One ought to emphasize the help we received from the priest of Grodziec, who occupied himself with handing out coffee and tea to us, and distributing milk to the children. Until late into the night there were warm kettles in the square. Bread was also given out. Besides that, the priest went around appealing to the peasants to give accommodation to the deportees, and help to the homeless. … The Germans sought an opportunity to arrest him and this happened after he helped the Jews in Grodziec. Soon afterwards came news of his death.
Rev. Jaworski was arrested by the Germans on August 26, 1940 and deported to Sachsenhausen. Afterwards he was transferred to Dachau. Fortunately, he managed to survive the war.47
On “Bloody Wednesday,” July 31, 1940, the Germans staged a massive assault on the civilian population of Olkusz, in retaliation for the shooting of a German police officer earlier that month. (Twenty Poles were executed immediately after that incident.) Hundreds of men between the ages of 15 and 55, both Poles and Jews, were forced to assemble in public places and were abused and mistreated. When Rev. Piotr Mączka, the pastor of the Church of St. Andrew the Apostle, tried to intervene, he was beaten savagely, and died ten days later. Jacob Schwarzfitter, a Jew from Olkusz, recalled those events which he had lived through, in an interview given in 1946. (Voices of the Holocaust, A Documentary Project by Illinois Institute of Technology, Internet: .)

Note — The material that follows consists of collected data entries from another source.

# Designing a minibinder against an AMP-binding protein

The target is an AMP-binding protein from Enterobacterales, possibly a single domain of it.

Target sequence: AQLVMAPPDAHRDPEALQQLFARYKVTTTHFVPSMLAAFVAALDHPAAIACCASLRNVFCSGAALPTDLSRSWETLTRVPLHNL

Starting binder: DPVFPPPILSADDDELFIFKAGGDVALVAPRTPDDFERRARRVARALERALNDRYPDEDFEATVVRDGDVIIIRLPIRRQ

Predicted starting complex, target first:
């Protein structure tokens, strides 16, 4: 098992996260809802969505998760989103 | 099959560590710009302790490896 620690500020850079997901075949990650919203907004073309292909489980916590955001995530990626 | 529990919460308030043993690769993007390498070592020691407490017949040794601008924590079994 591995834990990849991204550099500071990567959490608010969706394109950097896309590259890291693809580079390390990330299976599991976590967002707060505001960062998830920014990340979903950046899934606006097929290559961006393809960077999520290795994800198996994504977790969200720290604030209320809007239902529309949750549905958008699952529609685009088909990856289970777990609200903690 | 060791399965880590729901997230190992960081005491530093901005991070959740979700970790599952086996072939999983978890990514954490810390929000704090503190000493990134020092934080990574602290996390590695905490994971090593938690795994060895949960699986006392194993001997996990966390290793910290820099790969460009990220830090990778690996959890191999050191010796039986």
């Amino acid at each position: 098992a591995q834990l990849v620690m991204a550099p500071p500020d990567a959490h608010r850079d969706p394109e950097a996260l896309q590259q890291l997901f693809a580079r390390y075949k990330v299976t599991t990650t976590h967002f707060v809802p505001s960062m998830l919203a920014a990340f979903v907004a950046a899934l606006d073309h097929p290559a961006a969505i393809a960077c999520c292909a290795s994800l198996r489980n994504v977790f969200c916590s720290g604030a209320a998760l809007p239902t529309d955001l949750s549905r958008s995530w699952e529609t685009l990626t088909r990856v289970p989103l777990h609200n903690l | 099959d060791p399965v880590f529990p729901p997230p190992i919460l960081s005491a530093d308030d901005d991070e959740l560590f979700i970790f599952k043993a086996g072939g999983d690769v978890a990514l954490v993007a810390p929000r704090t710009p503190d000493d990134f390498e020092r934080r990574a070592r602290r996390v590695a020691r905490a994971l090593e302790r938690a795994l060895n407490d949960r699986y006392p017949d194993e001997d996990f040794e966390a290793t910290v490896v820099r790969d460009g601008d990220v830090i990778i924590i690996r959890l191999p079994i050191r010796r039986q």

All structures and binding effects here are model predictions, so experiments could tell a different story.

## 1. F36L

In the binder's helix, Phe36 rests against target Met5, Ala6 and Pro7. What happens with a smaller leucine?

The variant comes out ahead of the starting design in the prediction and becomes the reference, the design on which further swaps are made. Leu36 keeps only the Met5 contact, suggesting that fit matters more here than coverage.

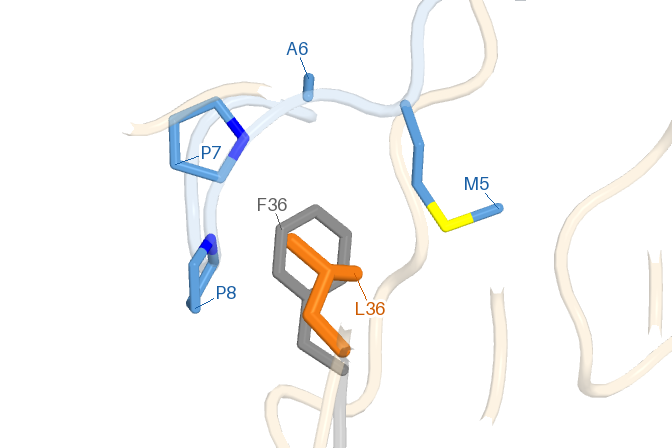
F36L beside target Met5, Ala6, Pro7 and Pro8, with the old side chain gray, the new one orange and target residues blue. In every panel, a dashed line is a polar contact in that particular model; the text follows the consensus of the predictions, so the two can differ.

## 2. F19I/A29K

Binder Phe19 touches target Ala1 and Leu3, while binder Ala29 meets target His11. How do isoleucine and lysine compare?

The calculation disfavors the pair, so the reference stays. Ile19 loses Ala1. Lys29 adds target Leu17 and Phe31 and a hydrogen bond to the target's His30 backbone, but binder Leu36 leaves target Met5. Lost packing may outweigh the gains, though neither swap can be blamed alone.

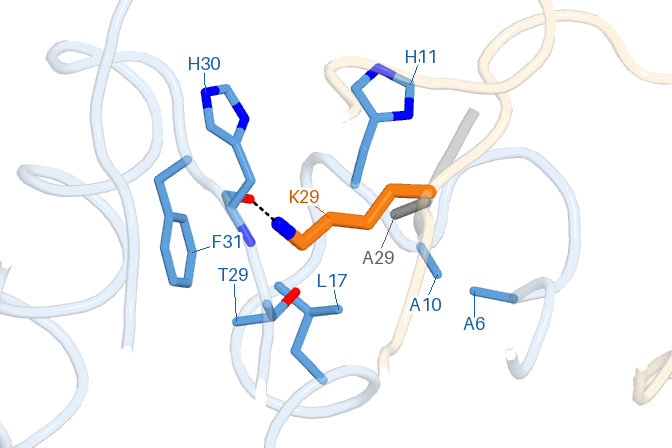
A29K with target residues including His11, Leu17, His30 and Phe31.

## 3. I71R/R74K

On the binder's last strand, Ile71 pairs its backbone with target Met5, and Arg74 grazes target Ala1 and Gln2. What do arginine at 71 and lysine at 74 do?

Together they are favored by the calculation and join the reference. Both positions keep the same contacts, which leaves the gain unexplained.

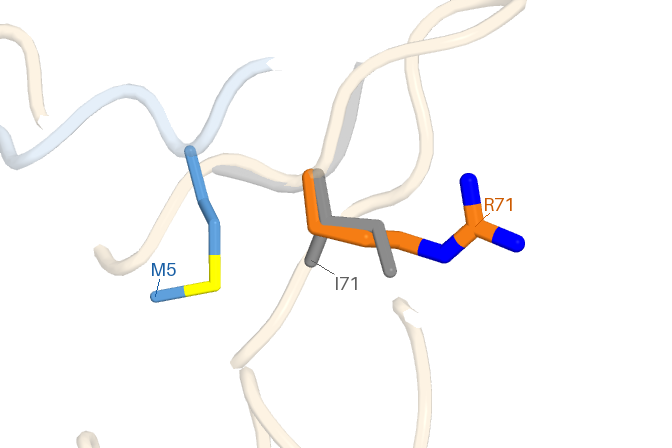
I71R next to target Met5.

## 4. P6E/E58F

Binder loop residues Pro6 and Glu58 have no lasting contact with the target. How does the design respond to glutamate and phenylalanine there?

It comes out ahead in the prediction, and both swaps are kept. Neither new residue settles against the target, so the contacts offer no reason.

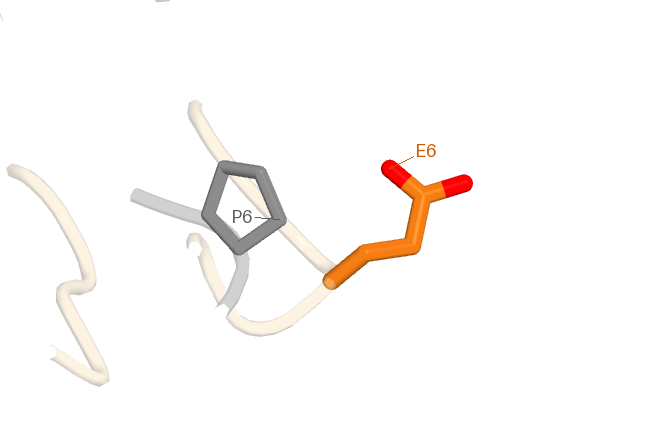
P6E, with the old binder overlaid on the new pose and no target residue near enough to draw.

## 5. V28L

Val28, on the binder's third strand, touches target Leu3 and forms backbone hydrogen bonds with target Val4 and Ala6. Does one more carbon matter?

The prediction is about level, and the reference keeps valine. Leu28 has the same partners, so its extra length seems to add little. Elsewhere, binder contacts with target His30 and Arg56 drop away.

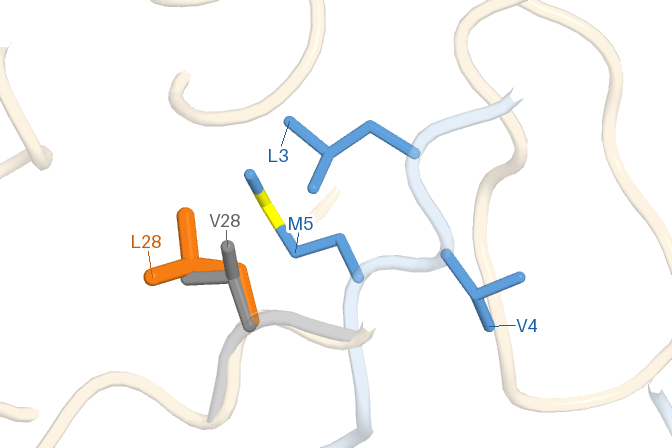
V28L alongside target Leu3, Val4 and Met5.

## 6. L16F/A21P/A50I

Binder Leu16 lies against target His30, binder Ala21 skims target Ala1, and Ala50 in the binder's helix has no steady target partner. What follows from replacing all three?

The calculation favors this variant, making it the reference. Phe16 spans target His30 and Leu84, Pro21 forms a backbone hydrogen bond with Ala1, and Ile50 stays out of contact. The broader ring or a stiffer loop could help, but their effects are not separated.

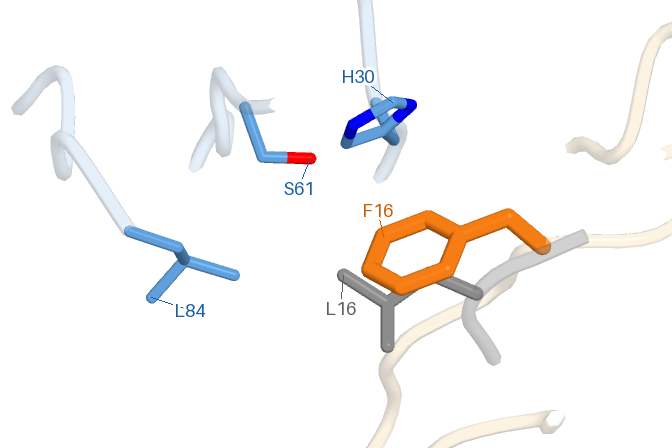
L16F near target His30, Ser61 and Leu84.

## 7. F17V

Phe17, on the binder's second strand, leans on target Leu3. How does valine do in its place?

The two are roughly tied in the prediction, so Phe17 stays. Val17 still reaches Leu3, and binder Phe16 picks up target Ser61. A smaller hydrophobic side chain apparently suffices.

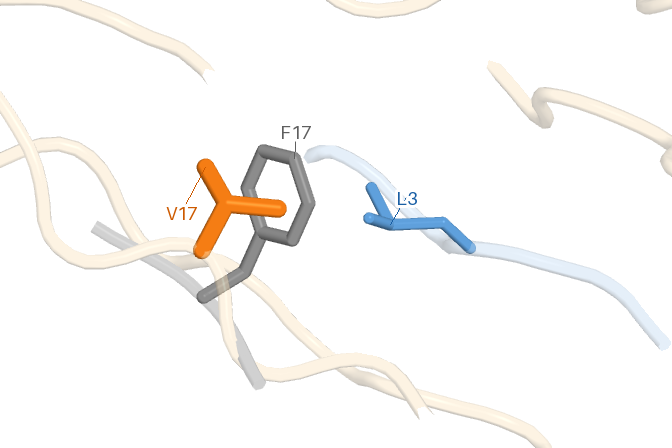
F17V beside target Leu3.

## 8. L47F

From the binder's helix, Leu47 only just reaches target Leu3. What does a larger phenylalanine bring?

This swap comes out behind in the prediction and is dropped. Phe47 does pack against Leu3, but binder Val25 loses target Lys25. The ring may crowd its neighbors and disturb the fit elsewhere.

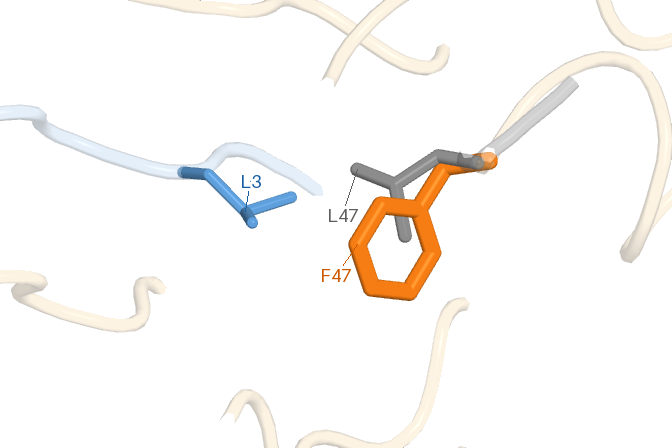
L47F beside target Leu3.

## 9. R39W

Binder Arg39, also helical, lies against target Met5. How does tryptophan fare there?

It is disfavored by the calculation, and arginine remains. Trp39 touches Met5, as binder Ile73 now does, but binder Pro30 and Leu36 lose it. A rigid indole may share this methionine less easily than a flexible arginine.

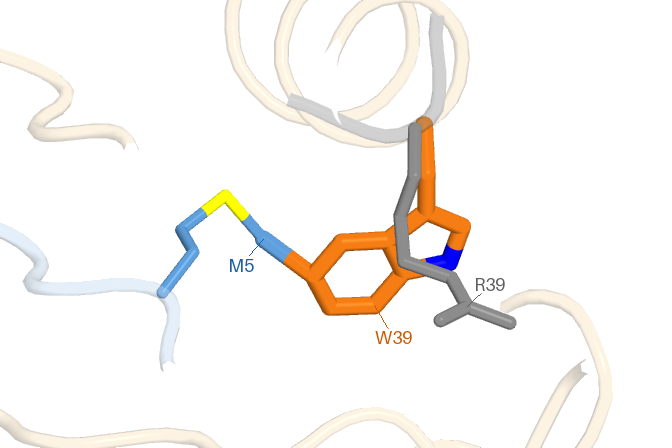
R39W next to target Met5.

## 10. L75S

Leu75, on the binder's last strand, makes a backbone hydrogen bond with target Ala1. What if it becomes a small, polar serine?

I had come to my (little) town Olkusz. That’s my place of birth. There I remained until the evacuation (depopulation) of the town. Before speaking about the depopulation, I shall narrate, report one incident. On the 31st of July 1940, there took place a punitive expedition against my town. On an early morning at four o'clock, at daybreak, on a Wednesday, the whole town was aroused from sleep and put on its feet. And all men without distinction, Jews, from sixteen to fifty years of age, were taken out to various squares. They were taken out by the Gestapo. A few thousand Gestapo men arrived, in a town which had a population of only about fifteen thousand, and they started punitive expedition.
The punitive expedition took place because sixty kilometers from the city were murdered by bandits two gendarmes. But they felt it useful to make of it a political incident. And it was ordered to make responsible for it the peaceful (civilian) population. We were led out at daybreak, with our hands up, they jabbed us with bayonets and we were compelled to run. When we arrived at the square, we had to pass a cordon. On both sides stood SS men, with (metal) rods, belts, rubber truncheons, clubs, and they beat us. Every one had to go through. People went through the cordon, and emerged covered with blood. …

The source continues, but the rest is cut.